Hundreds of thousands of Americans are affected by FH and yet many are not even aware that they are at risk of early death from cardiovascular disease. Furthermore, people in need of FH treatment are often missed by the healthcare system either because their cholesterol/lipids are not screened or because the cause of their high cholesterol is misunderstood.  Because of this, there is a strong need for public health education outreach to inform health care providers, payers, consumers, and policy makers of the need for early cholesterol screening and of the warning signs of FH to enable prompt identification and treatment of the condition.  The style, format, and information included in communication vehicles may vary depending on the population within each state, but examples produced by CDC or other states can be helpful as a guide. Please see the “FH tools and educational materials” section for more information including communication resources for Tier 1 FH applications.

Example: Utah  Utah developed a program focusing on family history and FH.  Although the program is no longer active, there are many lessons to be learned from this project.
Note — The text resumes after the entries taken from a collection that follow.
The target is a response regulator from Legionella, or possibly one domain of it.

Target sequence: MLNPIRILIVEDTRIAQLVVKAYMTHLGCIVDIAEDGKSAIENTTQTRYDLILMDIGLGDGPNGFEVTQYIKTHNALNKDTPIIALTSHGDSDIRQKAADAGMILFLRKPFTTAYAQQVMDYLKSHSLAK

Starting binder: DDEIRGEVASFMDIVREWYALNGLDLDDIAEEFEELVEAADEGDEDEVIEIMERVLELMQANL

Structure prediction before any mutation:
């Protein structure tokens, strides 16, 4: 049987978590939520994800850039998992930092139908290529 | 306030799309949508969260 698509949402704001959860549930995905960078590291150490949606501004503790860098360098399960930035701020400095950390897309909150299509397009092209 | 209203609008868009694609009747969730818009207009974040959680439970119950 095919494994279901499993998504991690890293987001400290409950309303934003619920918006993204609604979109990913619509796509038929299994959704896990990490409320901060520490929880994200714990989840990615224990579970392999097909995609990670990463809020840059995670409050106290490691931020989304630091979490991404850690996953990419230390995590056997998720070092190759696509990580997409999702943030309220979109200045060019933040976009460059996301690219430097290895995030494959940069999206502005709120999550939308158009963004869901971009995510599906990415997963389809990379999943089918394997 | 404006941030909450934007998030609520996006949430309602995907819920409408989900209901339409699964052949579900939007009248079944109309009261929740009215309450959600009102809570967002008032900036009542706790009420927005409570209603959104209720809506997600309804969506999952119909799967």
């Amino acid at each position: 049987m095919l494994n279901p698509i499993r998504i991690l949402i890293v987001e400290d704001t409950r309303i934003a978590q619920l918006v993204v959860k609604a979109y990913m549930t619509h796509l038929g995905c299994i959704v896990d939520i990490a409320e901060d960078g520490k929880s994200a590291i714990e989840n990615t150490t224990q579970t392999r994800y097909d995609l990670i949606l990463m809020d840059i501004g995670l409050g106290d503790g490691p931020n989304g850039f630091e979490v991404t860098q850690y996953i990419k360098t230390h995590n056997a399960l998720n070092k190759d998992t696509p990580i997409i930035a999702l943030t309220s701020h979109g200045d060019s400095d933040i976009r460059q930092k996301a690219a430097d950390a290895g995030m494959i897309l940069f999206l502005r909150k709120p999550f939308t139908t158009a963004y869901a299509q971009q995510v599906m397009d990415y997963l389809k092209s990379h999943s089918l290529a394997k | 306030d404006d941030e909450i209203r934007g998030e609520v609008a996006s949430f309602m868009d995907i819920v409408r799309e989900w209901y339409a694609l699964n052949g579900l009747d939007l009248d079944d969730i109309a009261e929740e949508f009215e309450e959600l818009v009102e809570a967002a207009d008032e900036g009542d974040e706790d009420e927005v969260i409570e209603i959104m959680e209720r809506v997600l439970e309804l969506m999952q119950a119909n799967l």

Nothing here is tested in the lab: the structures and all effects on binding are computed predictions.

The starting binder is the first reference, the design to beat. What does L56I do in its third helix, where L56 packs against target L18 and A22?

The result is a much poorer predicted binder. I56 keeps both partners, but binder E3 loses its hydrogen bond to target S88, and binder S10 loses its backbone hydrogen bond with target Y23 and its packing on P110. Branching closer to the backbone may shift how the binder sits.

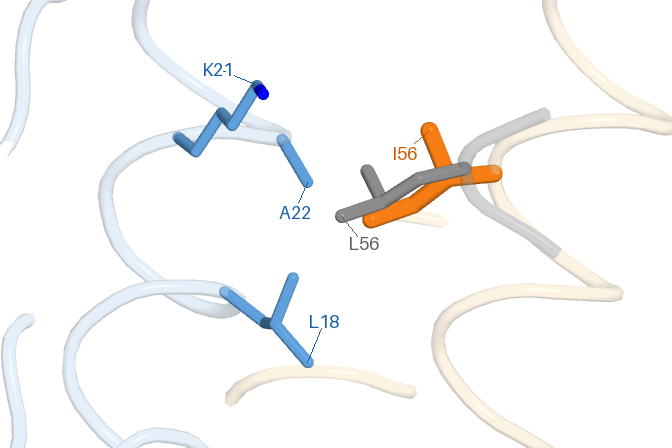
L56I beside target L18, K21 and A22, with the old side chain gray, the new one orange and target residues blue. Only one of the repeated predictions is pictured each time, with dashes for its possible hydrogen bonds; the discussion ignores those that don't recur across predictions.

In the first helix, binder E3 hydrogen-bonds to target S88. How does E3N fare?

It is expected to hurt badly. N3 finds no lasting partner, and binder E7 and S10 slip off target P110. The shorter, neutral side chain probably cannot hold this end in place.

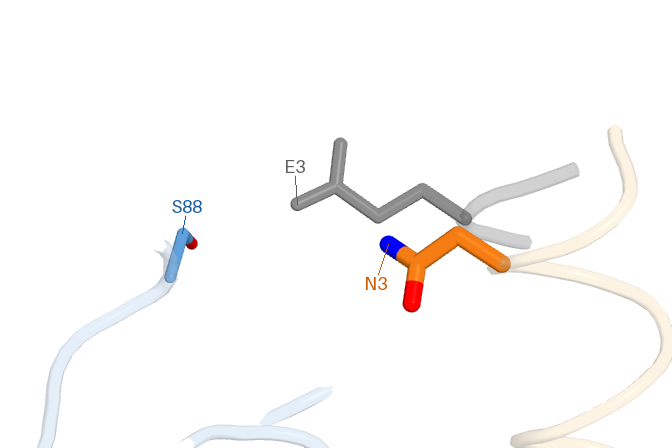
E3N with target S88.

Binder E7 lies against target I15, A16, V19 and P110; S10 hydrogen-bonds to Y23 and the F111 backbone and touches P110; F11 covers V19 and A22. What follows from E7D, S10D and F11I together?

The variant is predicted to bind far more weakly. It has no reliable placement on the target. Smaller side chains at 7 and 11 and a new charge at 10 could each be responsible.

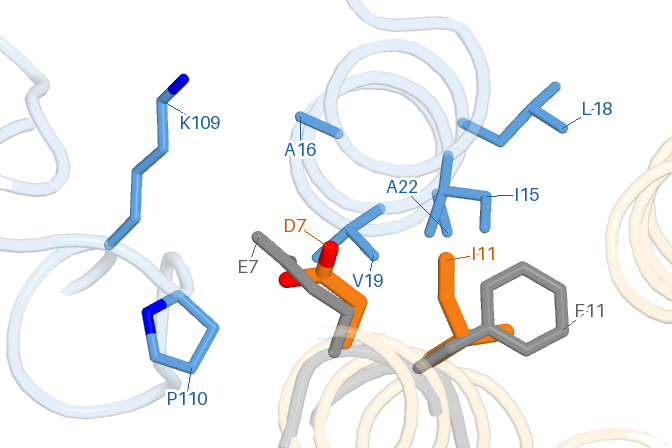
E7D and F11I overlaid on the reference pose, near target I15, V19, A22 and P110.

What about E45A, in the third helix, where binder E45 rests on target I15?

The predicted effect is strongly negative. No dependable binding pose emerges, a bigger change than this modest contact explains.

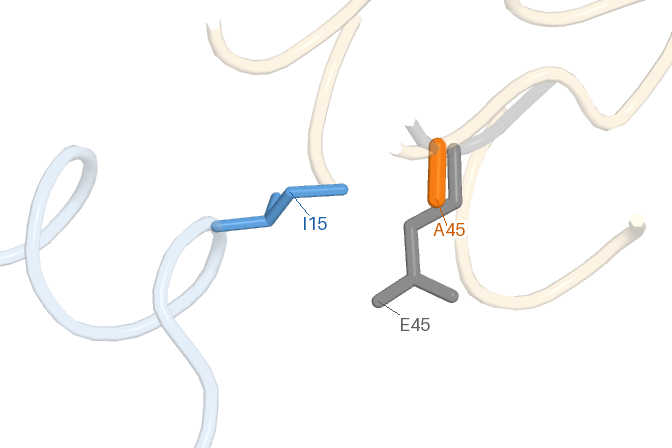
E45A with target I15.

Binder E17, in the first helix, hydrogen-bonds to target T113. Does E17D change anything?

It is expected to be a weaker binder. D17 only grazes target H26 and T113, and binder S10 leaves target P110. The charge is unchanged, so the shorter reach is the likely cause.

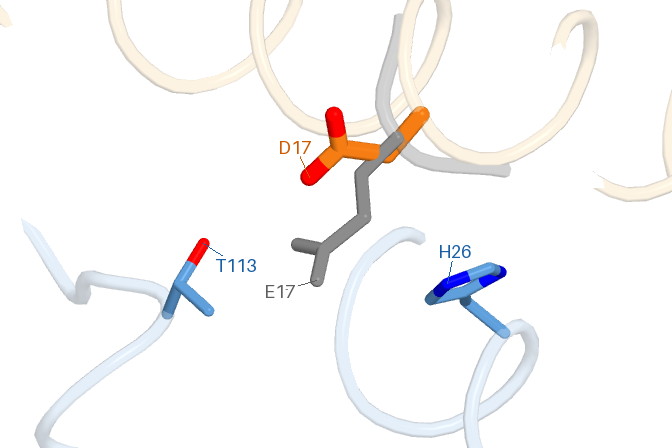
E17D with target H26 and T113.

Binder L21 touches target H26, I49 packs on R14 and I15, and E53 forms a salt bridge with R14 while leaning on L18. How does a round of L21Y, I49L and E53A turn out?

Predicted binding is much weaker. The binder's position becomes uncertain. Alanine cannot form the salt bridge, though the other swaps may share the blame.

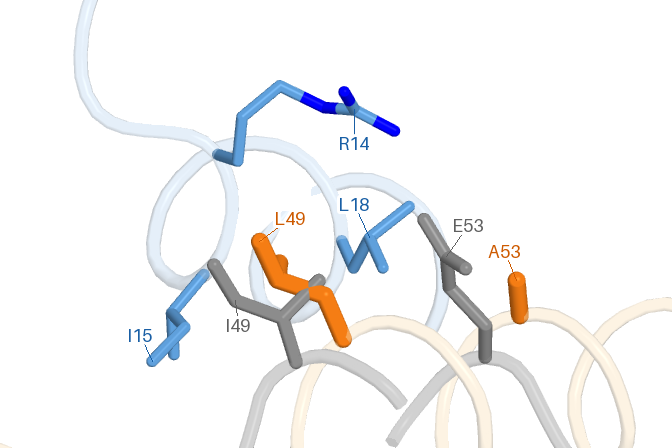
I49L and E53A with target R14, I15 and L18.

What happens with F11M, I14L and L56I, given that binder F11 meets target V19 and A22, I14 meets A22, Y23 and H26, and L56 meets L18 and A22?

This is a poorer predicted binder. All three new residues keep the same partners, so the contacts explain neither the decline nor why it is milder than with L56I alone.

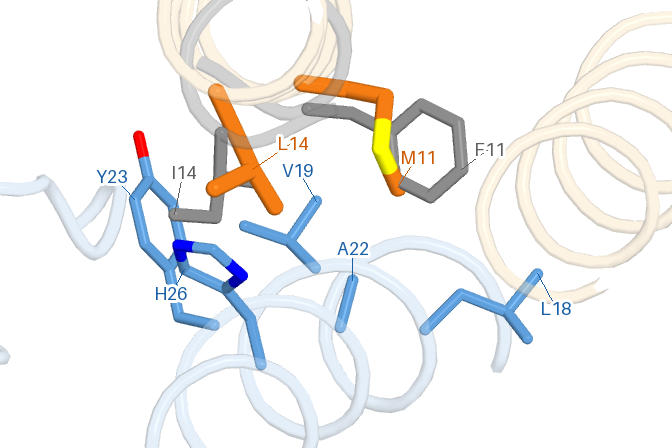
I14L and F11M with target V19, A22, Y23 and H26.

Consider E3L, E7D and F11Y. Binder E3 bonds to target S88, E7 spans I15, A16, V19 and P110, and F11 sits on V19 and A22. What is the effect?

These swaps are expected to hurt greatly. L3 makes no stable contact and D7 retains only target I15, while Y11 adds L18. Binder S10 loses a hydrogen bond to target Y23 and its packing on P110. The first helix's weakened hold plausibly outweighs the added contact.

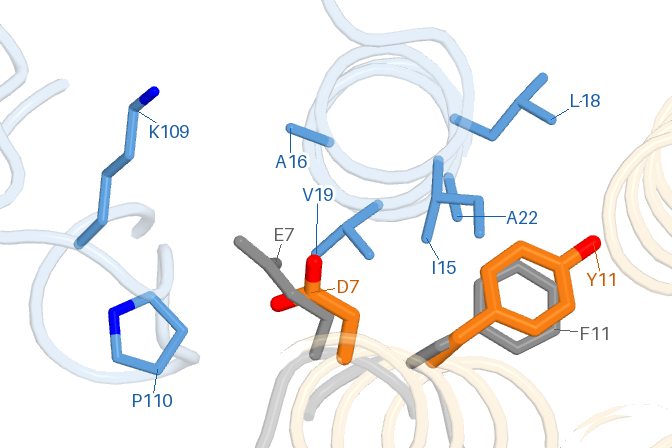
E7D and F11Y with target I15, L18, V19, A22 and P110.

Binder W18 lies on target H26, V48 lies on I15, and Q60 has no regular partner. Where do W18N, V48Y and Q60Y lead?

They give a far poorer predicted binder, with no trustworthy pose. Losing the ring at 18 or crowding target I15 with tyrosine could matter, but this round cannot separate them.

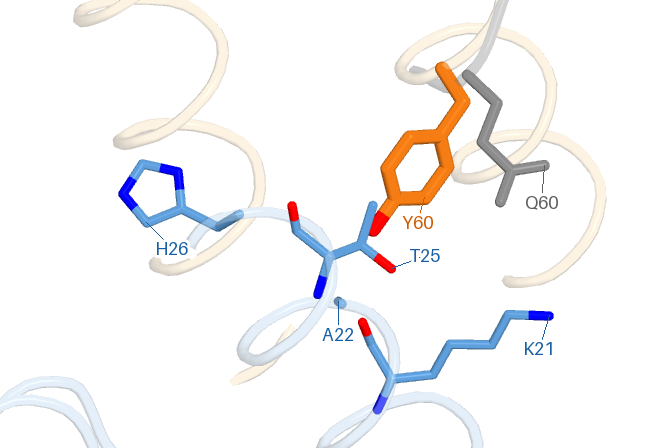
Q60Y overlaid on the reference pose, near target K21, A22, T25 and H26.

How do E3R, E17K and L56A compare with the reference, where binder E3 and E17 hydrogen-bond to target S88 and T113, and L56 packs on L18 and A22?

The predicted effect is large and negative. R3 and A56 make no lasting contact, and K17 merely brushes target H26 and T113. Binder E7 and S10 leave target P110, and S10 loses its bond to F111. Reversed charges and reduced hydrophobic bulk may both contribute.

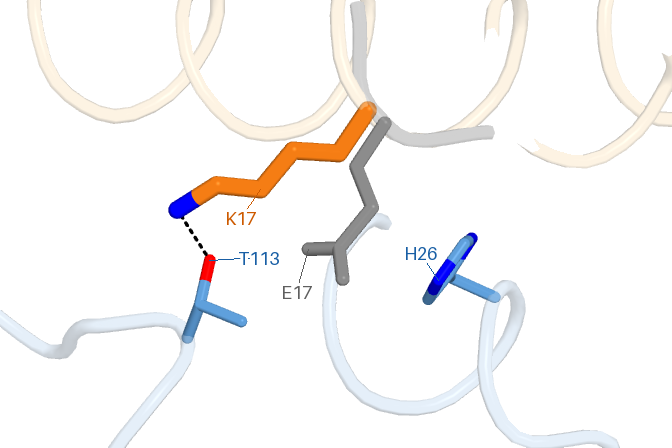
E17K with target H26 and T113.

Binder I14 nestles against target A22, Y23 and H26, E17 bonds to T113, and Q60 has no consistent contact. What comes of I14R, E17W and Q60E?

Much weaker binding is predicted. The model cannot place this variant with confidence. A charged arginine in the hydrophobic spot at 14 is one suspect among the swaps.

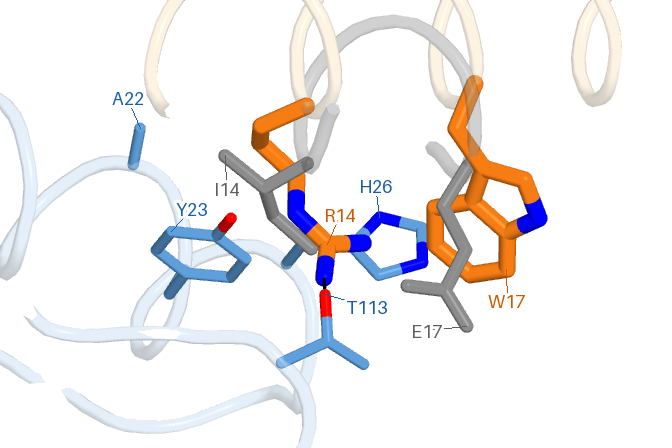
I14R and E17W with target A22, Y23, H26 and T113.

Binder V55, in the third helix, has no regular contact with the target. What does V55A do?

Example: West Virginia  Working with the West Virginia Department of Health and Human Resources, the CARDIAC-FH (Coronary Artery Risk Detection in Appalachian Communities – Familial Hypercholesterolemia) Project based at West Virginia University offers blood testing, LDL receptor analysis and detailed family history of heart disease to identify family members with FH.  They are working to establish a state-wide registry of patients with FH to help identify other family members, so that they can help them with treatment before they experience a life threatening cardiac event. For more information, call (304) 293-4224 or visit their website at www.cardiacwv.orgIn addition, a West Virginia statewide screening preogram of fifth graders from an AHRQ “Health Care Innovations Exchange” project has lead to identification and treatment of those with genetic predisposition to early-onset heart disease.